§ **Extracted records**
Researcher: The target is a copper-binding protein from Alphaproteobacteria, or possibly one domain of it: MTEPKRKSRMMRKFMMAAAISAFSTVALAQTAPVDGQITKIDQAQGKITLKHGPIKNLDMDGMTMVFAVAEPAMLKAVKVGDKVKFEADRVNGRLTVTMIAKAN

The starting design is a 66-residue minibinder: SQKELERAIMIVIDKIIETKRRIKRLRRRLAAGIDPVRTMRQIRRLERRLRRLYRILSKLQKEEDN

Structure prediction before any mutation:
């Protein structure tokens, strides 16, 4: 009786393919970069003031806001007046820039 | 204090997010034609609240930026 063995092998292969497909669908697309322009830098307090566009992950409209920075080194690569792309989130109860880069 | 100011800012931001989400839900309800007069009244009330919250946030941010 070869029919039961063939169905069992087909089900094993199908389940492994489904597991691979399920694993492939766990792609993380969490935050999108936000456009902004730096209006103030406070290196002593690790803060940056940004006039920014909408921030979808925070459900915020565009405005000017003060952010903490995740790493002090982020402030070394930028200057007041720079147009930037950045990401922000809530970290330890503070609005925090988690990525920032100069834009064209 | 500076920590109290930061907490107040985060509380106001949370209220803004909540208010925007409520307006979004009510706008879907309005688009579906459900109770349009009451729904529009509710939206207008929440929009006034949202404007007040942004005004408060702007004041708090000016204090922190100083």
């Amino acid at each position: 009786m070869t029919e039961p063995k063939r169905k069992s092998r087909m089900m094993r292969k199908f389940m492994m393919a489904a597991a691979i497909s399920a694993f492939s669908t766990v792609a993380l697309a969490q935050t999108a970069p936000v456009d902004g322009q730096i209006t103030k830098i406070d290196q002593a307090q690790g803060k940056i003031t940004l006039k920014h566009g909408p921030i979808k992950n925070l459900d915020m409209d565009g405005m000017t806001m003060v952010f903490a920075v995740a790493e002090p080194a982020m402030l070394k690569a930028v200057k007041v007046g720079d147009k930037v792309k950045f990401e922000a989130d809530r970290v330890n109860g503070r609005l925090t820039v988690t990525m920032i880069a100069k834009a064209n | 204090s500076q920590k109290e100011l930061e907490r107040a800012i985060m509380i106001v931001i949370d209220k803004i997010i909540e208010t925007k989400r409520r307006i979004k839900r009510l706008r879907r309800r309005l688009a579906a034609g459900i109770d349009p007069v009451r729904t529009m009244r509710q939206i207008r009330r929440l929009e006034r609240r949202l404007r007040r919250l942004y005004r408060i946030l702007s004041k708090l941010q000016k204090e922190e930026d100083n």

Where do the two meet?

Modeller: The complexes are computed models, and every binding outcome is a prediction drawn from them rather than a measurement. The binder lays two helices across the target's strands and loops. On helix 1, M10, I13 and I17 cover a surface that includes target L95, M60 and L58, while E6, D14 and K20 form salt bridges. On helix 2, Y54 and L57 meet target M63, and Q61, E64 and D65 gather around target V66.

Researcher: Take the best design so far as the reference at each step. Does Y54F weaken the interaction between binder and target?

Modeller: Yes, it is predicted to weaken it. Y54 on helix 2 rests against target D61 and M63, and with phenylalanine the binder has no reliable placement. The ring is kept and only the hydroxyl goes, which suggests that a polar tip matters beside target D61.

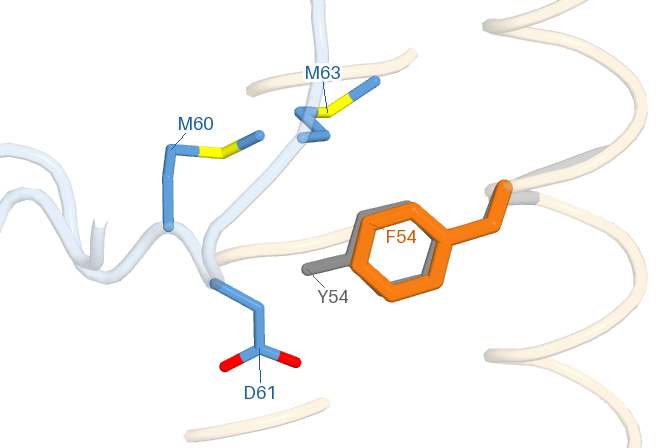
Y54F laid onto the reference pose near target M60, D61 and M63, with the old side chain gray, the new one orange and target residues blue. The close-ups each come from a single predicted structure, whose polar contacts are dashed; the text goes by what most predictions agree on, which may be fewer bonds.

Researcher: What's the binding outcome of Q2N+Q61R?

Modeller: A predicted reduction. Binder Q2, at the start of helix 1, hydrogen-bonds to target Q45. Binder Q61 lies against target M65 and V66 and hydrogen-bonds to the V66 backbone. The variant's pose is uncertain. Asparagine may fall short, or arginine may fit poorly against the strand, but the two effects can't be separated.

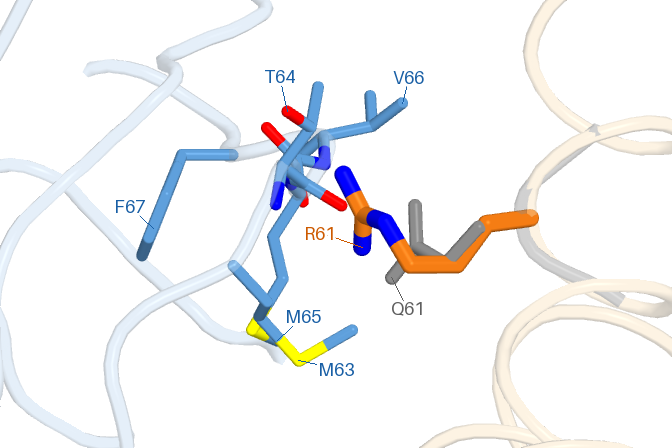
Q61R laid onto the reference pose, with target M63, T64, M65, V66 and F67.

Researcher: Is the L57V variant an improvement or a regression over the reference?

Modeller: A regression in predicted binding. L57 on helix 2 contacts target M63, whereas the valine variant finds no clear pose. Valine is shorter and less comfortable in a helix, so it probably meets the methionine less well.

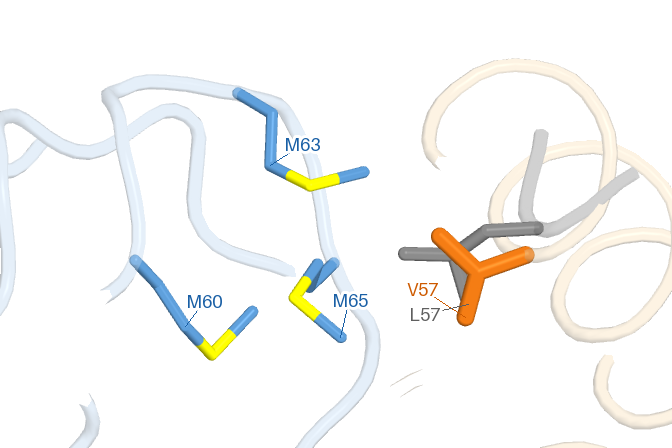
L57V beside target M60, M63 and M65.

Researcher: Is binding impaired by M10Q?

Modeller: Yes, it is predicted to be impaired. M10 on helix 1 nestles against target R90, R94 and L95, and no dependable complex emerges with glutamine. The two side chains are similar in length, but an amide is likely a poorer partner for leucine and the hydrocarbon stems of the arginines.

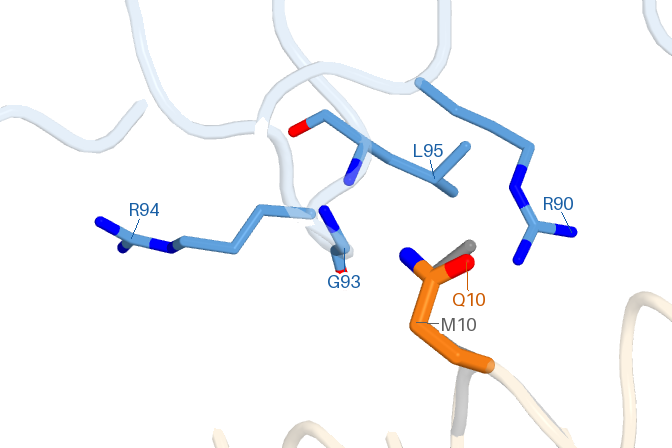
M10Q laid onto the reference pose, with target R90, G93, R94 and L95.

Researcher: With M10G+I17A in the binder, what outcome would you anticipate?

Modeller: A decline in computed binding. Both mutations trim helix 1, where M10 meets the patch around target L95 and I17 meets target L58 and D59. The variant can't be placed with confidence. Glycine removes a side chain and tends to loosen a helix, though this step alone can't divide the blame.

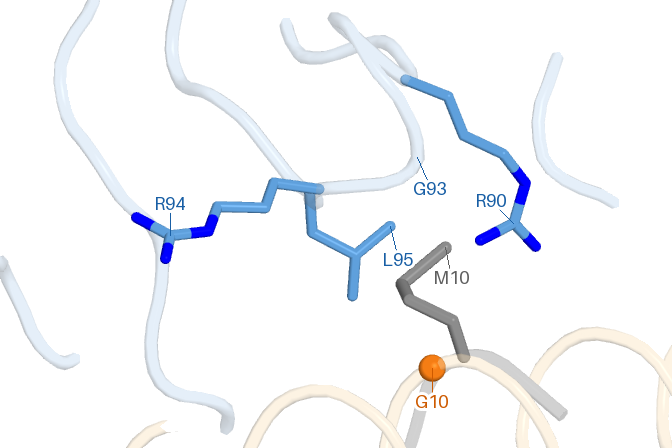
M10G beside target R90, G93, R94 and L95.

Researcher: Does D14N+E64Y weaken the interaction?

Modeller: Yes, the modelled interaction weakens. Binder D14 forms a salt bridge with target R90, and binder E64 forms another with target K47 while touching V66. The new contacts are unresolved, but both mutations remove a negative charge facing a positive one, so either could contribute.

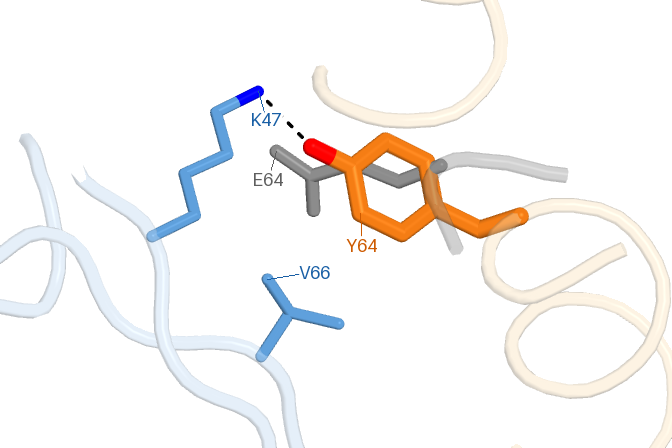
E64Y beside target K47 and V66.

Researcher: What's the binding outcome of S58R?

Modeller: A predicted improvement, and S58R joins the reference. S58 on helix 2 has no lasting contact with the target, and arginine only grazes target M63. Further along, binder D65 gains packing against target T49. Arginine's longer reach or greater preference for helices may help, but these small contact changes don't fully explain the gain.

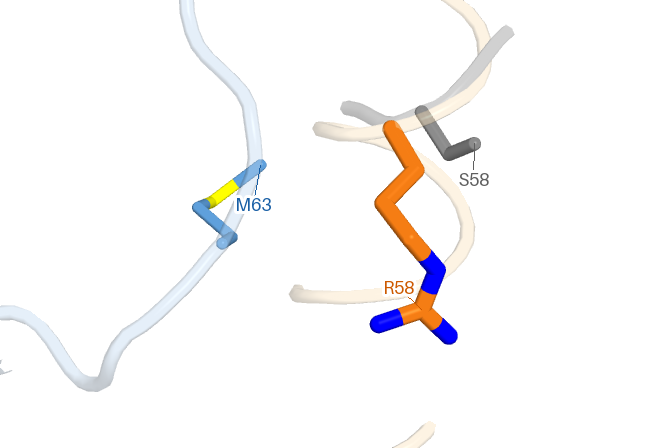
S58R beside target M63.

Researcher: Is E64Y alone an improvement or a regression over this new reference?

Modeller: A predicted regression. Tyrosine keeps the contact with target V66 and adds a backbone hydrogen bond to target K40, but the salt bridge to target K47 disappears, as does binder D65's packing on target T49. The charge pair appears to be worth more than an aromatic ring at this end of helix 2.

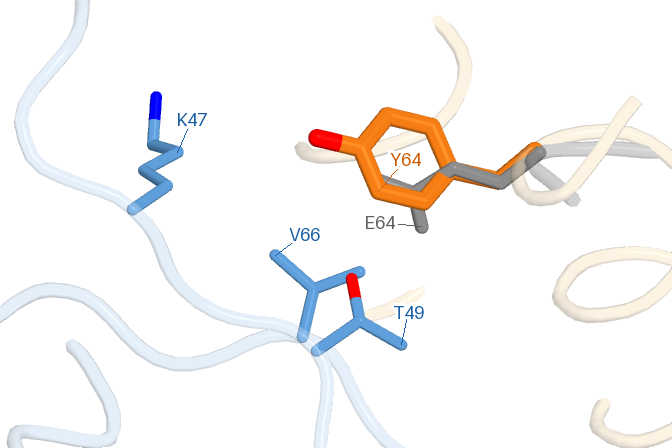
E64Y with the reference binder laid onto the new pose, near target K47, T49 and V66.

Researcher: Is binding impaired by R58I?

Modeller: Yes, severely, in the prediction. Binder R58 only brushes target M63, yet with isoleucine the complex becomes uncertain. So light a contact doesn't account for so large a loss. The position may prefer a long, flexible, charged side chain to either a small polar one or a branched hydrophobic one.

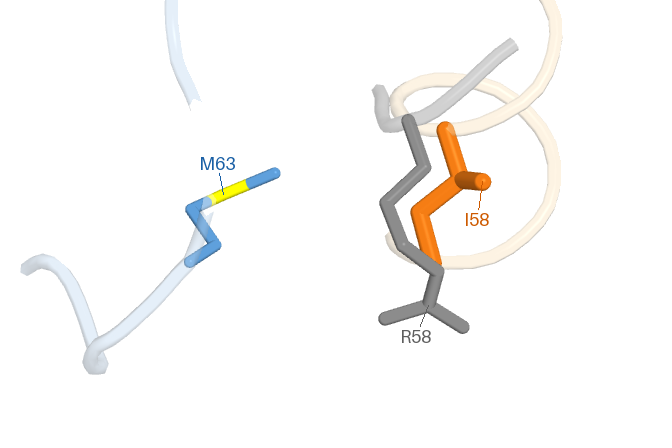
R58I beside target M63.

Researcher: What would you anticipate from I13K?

§ **What is being asked**
Among the lines above, please find those with "polar" and copy them.

§ **Answer below**
Modeller: Yes, it is predicted to weaken it. Y54 on helix 2 rests against target D61 and M63, and with phenylalanine the binder has no reliable placement. The ring is kept and only the hydroxyl goes, which suggests that a polar tip matters beside target D61.
Y54F laid onto the reference pose near target M60, D61 and M63, with the old side chain gray, the new one orange and target residues blue. The close-ups each come from a single predicted structure, whose polar contacts are dashed; the text goes by what most predictions agree on, which may be fewer bonds.
Modeller: Yes, severely, in the prediction. Binder R58 only brushes target M63, yet with isoleucine the complex becomes uncertain. So light a contact doesn't account for so large a loss. The position may prefer a long, flexible, charged side chain to either a small polar one or a branched hydrophobic one.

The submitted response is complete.